Wednesday, January 2, 2008

Maximizing Ideality

Based on my research, the only rational explanation I can think of for the path humanity has chosen in its consumption and population growth is that we value the maximizing of ideality over the longest interval of time. Only in terms of ideality (the average of life expectancy and happiness per person) does business-as-usual triumph over all other scenarios.

If we increase our resources and continue increasing our consumption of them, we may temporarily increase both population and per capita consumption, perhaps to astronomical levels (depending on our having technology far in advance of anything we have now), but eventually per capita consumption will be forced to drop below a survivable amount. If we wanted to maintain our current population, we would need to stop population growth and reduce per capita consumption to a level that renewable resources would sustain. On our present path, population will peak and then decline, while per capita consumption increases; and when total consumption can be maintained by renewable resources, both population and per capita consumption will level off, with fewer people living better.
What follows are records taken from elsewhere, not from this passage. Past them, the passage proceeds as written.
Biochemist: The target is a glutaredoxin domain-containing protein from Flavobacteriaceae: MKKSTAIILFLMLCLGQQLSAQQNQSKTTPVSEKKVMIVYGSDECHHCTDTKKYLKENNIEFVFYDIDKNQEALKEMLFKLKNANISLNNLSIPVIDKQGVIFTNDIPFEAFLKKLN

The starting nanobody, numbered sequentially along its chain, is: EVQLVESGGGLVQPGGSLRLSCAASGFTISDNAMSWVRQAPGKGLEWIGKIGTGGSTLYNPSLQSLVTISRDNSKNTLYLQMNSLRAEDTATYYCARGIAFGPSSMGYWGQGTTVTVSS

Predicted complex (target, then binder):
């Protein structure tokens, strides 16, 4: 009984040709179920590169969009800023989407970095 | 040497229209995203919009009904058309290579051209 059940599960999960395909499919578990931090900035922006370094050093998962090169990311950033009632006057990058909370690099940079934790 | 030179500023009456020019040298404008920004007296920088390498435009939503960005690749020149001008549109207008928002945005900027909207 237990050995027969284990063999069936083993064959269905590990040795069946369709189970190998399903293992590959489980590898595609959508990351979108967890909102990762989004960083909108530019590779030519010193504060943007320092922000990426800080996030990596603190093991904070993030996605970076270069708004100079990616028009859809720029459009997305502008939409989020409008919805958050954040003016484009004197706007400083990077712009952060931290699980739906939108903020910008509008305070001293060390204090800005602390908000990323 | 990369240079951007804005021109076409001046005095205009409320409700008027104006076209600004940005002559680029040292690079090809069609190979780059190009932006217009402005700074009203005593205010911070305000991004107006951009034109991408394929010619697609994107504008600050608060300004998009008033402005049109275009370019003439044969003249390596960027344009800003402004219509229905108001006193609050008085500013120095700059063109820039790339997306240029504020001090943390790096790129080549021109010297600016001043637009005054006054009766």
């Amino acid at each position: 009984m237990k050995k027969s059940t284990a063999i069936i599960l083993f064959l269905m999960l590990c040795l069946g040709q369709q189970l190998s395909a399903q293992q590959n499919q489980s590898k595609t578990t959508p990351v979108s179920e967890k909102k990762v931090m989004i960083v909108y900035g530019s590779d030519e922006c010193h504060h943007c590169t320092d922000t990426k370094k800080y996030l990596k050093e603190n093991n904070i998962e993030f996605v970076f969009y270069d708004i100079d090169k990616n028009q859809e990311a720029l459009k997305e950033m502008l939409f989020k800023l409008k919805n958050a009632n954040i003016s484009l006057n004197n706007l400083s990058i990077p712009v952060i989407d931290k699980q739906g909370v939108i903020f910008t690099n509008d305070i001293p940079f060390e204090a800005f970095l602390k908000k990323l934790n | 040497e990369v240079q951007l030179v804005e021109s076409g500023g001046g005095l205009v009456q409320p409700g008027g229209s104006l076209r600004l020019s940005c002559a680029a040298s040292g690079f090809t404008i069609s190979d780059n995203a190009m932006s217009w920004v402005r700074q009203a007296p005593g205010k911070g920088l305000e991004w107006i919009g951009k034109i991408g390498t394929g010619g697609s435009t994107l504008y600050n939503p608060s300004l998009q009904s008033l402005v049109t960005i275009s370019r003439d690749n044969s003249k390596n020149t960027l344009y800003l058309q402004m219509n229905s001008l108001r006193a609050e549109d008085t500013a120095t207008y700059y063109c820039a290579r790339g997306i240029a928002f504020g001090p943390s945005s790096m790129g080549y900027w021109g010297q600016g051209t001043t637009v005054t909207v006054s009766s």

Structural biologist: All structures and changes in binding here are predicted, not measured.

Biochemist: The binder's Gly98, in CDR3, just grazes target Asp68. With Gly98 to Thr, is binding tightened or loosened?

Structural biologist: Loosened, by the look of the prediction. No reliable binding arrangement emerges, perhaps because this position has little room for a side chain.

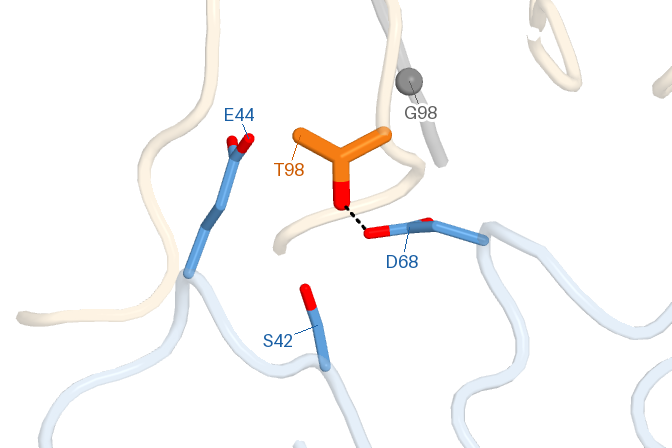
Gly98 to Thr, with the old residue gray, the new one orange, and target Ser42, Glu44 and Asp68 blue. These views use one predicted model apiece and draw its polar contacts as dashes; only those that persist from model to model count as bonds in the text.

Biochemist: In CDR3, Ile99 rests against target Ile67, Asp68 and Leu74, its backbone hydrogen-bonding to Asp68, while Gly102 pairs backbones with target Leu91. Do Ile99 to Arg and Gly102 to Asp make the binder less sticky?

My definition of an ideal world, where both population and ideality are maximized over time, requires a loss of ideality or (likely unachievable) growth in renewable resources, coupled with a reduction in population growth (as opposed to reduction in total population). That anyone would sacrifice lives for standard of living is abhorrent to me. Yet I strongly suspect that lives elsewhere in the world are currently being sacrificed for my standard of living, and the fact is being hidden so that I will continue consuming and enhancing the killers’ standards of living.